Globally this industry is leaded by Bridgestone, Good year and Michelin…and as this business involves high customisation and labour, these global companies are unable to maintain their competitiveness. BKT has been able to provide the quality at 30% cheaper prices and hence is gradually gaining market share. As of now, BKT has a market share of 2-3% and the company aims to increase the market share to double digits in next 5 years.

The company has 1900 SKUs – one of the highest in the industry and the company claims to have an expertise in developing the new SKUs in-house in the least time.

Other positives:

During the crisis last year, BKT prudently held back the planned expansions to better the balance sheet. Result – the interest cost has reduced majorly and so has the debt equity ratio. The cash flows are coming in.

Going ahead, I feel the company will be back on growth to gain market share.

At CMP of 590 and declines, the company is available at attractive valuations for a long term investment perspective.

Jaihind Projects – Update

There’s a whole ocean of oil under our feet! – Plainview in “There Will Be Blood” (Oscar Winner)

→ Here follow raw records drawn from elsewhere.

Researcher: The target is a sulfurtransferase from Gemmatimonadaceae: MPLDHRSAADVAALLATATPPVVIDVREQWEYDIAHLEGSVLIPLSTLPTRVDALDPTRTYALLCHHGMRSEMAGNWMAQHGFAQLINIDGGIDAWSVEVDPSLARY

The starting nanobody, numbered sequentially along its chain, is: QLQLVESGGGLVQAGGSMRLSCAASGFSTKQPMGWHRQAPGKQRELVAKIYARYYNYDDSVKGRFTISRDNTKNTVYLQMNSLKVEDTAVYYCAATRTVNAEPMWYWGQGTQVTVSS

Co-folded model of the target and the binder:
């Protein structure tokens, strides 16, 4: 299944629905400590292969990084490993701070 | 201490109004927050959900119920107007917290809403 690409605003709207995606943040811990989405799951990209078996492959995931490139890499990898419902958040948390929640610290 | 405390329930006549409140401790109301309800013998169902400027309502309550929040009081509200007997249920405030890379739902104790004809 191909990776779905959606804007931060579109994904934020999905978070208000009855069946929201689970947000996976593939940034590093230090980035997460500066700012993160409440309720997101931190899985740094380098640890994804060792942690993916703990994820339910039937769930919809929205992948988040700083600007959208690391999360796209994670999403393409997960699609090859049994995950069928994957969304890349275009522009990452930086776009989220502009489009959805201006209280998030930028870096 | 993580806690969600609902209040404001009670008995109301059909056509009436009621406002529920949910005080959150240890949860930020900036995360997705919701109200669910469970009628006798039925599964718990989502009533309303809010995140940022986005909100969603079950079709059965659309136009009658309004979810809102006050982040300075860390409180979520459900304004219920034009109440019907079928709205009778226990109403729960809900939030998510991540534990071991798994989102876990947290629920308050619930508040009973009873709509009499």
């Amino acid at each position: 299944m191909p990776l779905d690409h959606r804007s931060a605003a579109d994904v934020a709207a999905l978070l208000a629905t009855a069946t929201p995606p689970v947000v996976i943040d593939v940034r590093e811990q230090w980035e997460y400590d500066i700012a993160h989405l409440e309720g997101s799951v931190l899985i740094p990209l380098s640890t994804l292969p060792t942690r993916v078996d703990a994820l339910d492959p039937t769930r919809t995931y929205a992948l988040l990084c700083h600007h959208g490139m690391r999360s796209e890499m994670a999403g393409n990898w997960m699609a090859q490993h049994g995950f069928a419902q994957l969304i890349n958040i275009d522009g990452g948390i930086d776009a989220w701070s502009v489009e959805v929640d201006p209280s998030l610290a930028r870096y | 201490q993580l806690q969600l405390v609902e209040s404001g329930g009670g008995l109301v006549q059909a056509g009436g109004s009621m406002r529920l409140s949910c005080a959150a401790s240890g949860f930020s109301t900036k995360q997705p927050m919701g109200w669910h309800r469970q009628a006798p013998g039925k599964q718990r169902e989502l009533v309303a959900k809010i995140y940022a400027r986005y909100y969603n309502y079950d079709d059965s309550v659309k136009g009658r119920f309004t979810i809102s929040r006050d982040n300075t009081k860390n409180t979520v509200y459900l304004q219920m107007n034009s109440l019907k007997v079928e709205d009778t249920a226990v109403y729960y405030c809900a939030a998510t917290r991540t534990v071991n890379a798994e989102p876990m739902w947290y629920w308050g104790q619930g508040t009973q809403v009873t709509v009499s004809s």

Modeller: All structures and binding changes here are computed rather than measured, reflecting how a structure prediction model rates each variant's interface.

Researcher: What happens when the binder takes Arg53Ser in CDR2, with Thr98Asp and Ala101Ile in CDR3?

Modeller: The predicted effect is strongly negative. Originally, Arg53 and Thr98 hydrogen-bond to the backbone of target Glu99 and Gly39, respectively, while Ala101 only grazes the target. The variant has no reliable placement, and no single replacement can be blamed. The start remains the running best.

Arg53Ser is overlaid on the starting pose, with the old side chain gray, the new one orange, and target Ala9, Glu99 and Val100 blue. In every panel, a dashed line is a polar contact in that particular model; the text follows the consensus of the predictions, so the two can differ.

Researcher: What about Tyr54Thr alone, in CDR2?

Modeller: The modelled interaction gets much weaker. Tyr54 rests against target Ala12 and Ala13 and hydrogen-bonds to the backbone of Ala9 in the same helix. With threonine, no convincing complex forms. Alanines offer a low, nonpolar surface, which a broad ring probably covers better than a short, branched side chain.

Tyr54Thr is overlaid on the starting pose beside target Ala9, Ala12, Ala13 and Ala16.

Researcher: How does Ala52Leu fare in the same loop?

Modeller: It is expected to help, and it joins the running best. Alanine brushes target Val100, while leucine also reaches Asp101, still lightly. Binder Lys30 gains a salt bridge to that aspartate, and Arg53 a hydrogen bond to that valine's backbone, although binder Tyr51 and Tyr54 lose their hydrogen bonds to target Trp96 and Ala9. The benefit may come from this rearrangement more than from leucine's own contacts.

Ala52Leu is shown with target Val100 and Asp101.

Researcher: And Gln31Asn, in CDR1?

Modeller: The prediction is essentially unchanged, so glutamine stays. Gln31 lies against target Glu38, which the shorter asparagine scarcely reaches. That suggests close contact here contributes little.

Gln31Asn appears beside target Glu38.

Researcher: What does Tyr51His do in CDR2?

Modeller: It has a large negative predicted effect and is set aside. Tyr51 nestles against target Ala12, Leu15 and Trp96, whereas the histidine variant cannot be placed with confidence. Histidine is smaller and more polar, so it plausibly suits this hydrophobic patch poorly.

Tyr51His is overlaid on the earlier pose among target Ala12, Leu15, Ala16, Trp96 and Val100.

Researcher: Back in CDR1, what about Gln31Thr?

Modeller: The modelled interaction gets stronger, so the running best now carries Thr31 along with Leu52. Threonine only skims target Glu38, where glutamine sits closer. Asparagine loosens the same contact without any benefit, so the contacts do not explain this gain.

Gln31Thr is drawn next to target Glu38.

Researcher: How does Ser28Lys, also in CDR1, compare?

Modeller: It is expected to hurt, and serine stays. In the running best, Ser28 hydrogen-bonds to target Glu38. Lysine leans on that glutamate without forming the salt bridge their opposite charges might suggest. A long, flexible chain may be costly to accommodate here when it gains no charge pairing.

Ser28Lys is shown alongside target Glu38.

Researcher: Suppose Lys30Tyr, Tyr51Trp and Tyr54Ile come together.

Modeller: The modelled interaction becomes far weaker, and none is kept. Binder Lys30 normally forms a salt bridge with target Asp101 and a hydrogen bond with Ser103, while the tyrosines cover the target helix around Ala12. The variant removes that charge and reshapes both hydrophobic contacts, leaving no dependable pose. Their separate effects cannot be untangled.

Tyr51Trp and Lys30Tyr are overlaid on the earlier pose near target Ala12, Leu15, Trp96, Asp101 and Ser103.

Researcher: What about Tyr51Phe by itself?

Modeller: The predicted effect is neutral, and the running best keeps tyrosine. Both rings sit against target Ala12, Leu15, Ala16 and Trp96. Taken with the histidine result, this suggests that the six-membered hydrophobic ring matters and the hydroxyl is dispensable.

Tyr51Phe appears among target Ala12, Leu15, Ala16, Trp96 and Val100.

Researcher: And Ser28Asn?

We had recommended the stock earlier on our blog here. Though the stock is up more than 65% now, it still has a lot of potential.

The company had held an analyst meet yesterday and the updates are very encouraging. Few highlights:

  • Jaihind Projects is into Pipeline EPC business and has vast experience in pipeline construction segment having laid down more than 10000 km of pipeline. The company has 2nd largest equipment base for execution of pipeline EPC contracts.
  • There is a total proposed investments of more than Rs 200 billion in developing and expanding the existing pipeline network in India over next 3 to 4 years, adding up to more than 10000 km of additional cross-country natural gas pipeline across the country. Further more than 60 cities are earmarked to get CGD (city gas distribution) networks by FY’12, along with proposed implementation of National Gas Grid by GAIL and capacity expansion of the LNG terminals, the demand for natural gas pipelines is slated to grow.
  • Total order book position of the company as on Dec’09 stands at Rs 943 crore.
  • In addition to the above, the company has bid nearly Rs 1000 crore of domestic orders on its own and more than Rs 1000 crore of international orders along with the alliances.
  • The company intends to invest in windmills and generate about 12-15 MW using wind power.
  • The company has target of net sales of more than Rs 475 crore for FY’10 with better margins.